Treatment of Industrial Wastewater

Synthetic wastewater was used in most of the works carried out with aerobic granules. These works were mainly focussed on the study of granules formation, stability and nutrient removal efficiencies under different operational conditions and their potential use to remove toxic compounds. The potential of this technology to treat industrial wastewater is under study, some of the results:

• Arrojo et al. (2004) operated two reactors that were fed with industrial wastewater produced in a laboratory for analysis of dairy products (Total COD : 1500–3000 mg/L; soluble COD: 300–1500 mg/L; total nitrogen: 50–200 mg/L). These authors applied organic and nitrogen loading rates up to 7 g COD/(L·d) and 0.7 g N/(L·d) obtaining removal efficiencies of 80%.

• Schwarzenbeck et al. (2004) treated malting wastewater which had a high content of particulate organic matter (0.9 g TSS/L).
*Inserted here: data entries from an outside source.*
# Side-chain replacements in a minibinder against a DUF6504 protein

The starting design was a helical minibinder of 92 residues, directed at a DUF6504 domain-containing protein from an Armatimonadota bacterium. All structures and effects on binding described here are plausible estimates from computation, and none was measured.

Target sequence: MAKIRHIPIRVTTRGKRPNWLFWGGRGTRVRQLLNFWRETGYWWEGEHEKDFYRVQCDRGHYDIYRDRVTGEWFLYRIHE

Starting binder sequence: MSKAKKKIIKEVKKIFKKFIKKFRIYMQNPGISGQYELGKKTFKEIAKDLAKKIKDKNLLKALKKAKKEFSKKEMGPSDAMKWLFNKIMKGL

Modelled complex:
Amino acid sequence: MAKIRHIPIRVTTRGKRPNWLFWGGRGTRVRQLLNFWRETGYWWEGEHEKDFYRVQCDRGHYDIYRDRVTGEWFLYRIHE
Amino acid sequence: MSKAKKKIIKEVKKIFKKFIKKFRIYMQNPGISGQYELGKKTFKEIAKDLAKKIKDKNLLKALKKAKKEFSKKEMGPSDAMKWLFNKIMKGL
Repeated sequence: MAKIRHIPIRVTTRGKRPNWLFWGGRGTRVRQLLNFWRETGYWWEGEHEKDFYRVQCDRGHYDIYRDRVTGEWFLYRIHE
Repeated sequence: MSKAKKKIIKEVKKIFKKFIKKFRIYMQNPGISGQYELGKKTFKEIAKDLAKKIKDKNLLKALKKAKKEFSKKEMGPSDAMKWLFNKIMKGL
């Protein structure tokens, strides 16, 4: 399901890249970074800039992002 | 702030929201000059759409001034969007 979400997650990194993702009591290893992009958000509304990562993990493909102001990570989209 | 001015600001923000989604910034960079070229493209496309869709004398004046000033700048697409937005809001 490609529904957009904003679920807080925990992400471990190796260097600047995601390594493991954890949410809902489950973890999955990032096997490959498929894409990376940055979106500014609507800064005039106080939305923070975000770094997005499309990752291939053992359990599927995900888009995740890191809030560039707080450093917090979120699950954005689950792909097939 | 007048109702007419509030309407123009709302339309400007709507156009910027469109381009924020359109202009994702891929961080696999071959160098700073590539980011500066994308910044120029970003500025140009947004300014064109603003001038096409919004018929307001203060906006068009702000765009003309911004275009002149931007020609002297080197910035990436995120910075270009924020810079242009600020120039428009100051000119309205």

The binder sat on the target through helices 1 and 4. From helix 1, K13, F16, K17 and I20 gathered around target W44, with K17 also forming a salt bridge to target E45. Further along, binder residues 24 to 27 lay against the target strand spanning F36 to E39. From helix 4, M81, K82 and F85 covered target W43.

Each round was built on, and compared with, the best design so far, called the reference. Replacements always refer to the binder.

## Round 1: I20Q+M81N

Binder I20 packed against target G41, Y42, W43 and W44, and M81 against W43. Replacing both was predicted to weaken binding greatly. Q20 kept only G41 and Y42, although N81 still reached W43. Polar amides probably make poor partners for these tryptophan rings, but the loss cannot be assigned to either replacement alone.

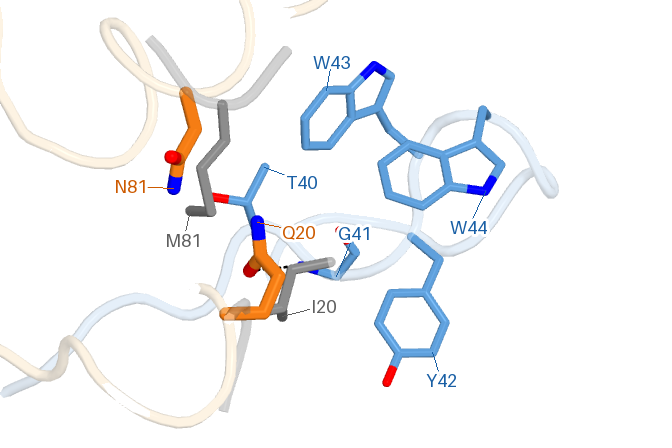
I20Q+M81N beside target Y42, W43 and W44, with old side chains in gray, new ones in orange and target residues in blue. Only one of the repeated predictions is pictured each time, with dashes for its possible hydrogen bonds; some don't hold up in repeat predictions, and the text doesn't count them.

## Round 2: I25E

They found that particles with average diameters lower than 25-50 µm were removed at 80% efficiency, whereas particles bigger than 50 µm were only removed at 40% efficiency. These authors observed that the ability of aerobic granular sludge to remove particulate organic matter from the wastewaters was due to both incorporation into the biofilm matrix and metabolic activity of protozoa population covering the surface of the granules.

• Cassidy and Belia (2005) obtained removal efficiencies for COD and P of 98% and for N and VSS over 97% operating a granular reactor fed with slaughterhouse wastewater (Total COD: 7685 mg/L; soluble COD: 5163 mg/L; TKN: 1057 mg/L and VSS: 1520 mg/L). To obtain these high removal percentages, they operated the reactor at a DO saturation level of 40%, which is the optimal value predicted by Beun et al. (2001) for N removal, and with an anaerobic feeding period which helped to maintain the stability of the granules when the DO concentration was limited.

• Inizan et al. (2005) treated industrial wastewaters from pharmaceutical industry and observed that the suspended solids in the inlet wastewater were not removed in the reactor.

• Tsuneda et al. (2006), when treating wastewater from metal-refinery process (1.0-1.5 g NH₄+-N/L and up to 22 g/L of sodium sulphate), removed a nitrogen loading rate of 1.0 kg-N/m3·d with an efficiency of 95% in a system containing autotrophic granules.

• Usmani et al. (2008) high superficial air velocity, a relatively short settling time of 5-30 min, a high ratio of height to diameter (H/D=20) of the reactor and optimum ogranic load facilitates the cultivation of regular compact and circular granules.

• Figueroa et al. (2008), treated wastewater from a fish canning industry. Applied OLR were up to 1.72 kg COD/(m3·d) with fully organic matter depletion. Ammonia nitrogen was removed via nitrification-denitrification up to 40% when nitrogen loading rates were of 0.18 kg N/(m3·d). The formation of mature aerobic granules occurred after 75 days of operation with 3.4 mm of diameter, SVI of 30 mL/g VSS and density around 60 g VSS/L-granule

• Farooqi et al. (2008), Wastewaters from fossil fuel refining, pharmaceuticals, and pesticides are the main sources of phenolic compounds. Those with more complex structures are often more toxic than the simple phenol. This study was aimed at assessing the efficacy of granular sludge in UASB and SBR for the treatment of mixtures of phenolics compounds. The results indicates that anaerobic treatment by UASB and aerobic treatment by SBR can be successfully used for phenol/cresol mixture, representative of major substrates in chemical and petrochemical wastewater and the results shows proper acclimatization period is essential for the degradation of m - cresol and phenol. Moreover, SBR was found as a better alternative than UASB reactor as it is more efficient and higher concentration of m cresols can be successfully degraded.

• López-Palau et al. (2009), treated wastewater from a winery industry. The formation of granules was performed using a synthetic substrate and after 120 days of operation, synthetic media was replaced by real winery wastewater, with a COD loading of 6 kg COD/(m3·d).